[What you will do] Could you return the lines below exactly, from the first line up to and including the line that holds "structure tokens, strides"?

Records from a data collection
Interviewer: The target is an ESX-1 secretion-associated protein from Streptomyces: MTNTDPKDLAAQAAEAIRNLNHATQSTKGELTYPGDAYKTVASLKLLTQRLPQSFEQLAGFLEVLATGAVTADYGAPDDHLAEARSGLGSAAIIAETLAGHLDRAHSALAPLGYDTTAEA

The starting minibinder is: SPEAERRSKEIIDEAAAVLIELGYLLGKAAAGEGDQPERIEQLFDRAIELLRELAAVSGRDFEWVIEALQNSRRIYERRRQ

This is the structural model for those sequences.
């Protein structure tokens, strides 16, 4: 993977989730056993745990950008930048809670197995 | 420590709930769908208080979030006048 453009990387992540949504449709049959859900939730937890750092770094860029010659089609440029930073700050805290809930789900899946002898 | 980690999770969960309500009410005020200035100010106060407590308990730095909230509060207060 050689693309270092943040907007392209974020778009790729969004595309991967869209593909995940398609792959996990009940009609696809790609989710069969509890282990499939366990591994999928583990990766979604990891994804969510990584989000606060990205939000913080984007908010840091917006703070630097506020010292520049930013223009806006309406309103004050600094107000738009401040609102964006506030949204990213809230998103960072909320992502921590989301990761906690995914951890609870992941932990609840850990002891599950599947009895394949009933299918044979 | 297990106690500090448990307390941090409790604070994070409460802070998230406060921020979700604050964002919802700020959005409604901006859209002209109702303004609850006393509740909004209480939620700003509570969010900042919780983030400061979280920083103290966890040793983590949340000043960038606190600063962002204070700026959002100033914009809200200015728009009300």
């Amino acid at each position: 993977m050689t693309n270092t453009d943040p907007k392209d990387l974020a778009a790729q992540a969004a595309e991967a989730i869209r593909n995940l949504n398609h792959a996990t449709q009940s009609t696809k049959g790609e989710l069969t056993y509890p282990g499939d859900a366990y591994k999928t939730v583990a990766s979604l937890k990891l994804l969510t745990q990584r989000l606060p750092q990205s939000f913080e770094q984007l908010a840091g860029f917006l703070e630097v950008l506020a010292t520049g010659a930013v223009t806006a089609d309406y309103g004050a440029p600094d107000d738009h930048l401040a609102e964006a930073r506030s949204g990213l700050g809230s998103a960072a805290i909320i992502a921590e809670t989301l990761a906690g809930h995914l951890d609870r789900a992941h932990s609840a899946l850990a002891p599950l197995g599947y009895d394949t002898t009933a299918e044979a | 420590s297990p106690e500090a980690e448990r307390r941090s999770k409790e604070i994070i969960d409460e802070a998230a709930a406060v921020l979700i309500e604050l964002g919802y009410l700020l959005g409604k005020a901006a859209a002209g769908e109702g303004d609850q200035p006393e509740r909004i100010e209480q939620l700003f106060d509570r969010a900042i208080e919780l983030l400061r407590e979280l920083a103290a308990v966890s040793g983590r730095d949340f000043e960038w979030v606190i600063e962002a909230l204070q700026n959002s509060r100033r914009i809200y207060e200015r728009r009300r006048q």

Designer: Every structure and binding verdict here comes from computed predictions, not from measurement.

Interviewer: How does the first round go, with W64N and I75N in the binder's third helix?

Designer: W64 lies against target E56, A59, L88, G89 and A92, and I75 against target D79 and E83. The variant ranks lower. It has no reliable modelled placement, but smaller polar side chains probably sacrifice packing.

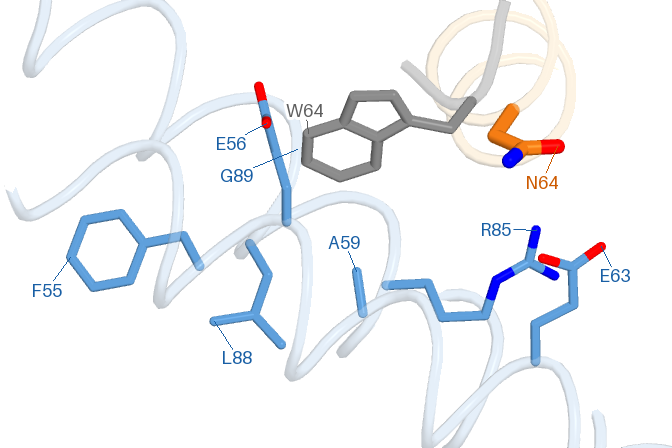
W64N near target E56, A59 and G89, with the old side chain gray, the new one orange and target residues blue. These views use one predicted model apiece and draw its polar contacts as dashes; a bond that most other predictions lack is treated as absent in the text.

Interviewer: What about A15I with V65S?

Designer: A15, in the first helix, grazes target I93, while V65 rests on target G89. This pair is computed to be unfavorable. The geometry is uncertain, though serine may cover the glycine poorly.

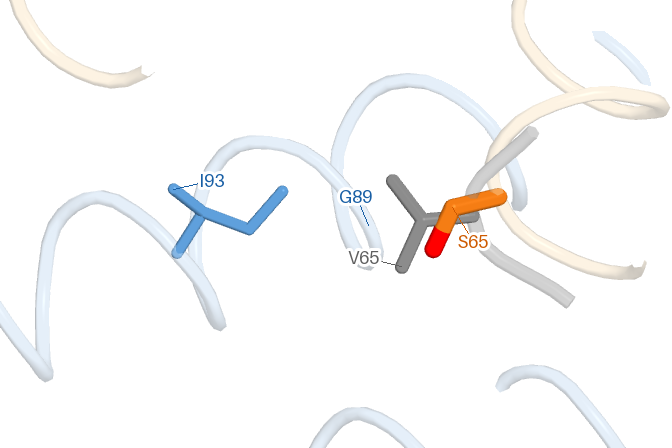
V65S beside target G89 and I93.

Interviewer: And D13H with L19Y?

[Solution to the problem]
Interviewer: The target is an ESX-1 secretion-associated protein from Streptomyces: MTNTDPKDLAAQAAEAIRNLNHATQSTKGELTYPGDAYKTVASLKLLTQRLPQSFEQLAGFLEVLATGAVTADYGAPDDHLAEARSGLGSAAIIAETLAGHLDRAHSALAPLGYDTTAEA

The starting minibinder is: SPEAERRSKEIIDEAAAVLIELGYLLGKAAAGEGDQPERIEQLFDRAIELLRELAAVSGRDFEWVIEALQNSRRIYERRRQ

This is the structural model for those sequences.
């Protein structure tokens, strides 16, 4: 993977989730056993745990950008930048809670197995 | 420590709930769908208080979030006048 453009990387992540949504449709049959859900939730937890750092770094860029010659089609440029930073700050805290809930789900899946002898 | 980690999770969960309500009410005020200035100010106060407590308990730095909230509060207060 050689693309270092943040907007392209974020778009790729969004595309991967869209593909995940398609792959996990009940009609696809790609989710069969509890282990499939366990591994999928583990990766979604990891994804969510990584989000606060990205939000913080984007908010840091917006703070630097506020010292520049930013223009806006309406309103004050600094107000738009401040609102964006506030949204990213809230998103960072909320992502921590989301990761906690995914951890609870992941932990609840850990002891599950599947009895394949009933299918044979 | 297990106690500090448990307390941090409790604070994070409460802070998230406060921020979700604050964002919802700020959005409604901006859209002209109702303004609850006393509740909004209480939620700003509570969010900042919780983030400061979280920083103290966890040793983590949340000043960038606190600063962002204070700026959002100033914009809200200015728009009300």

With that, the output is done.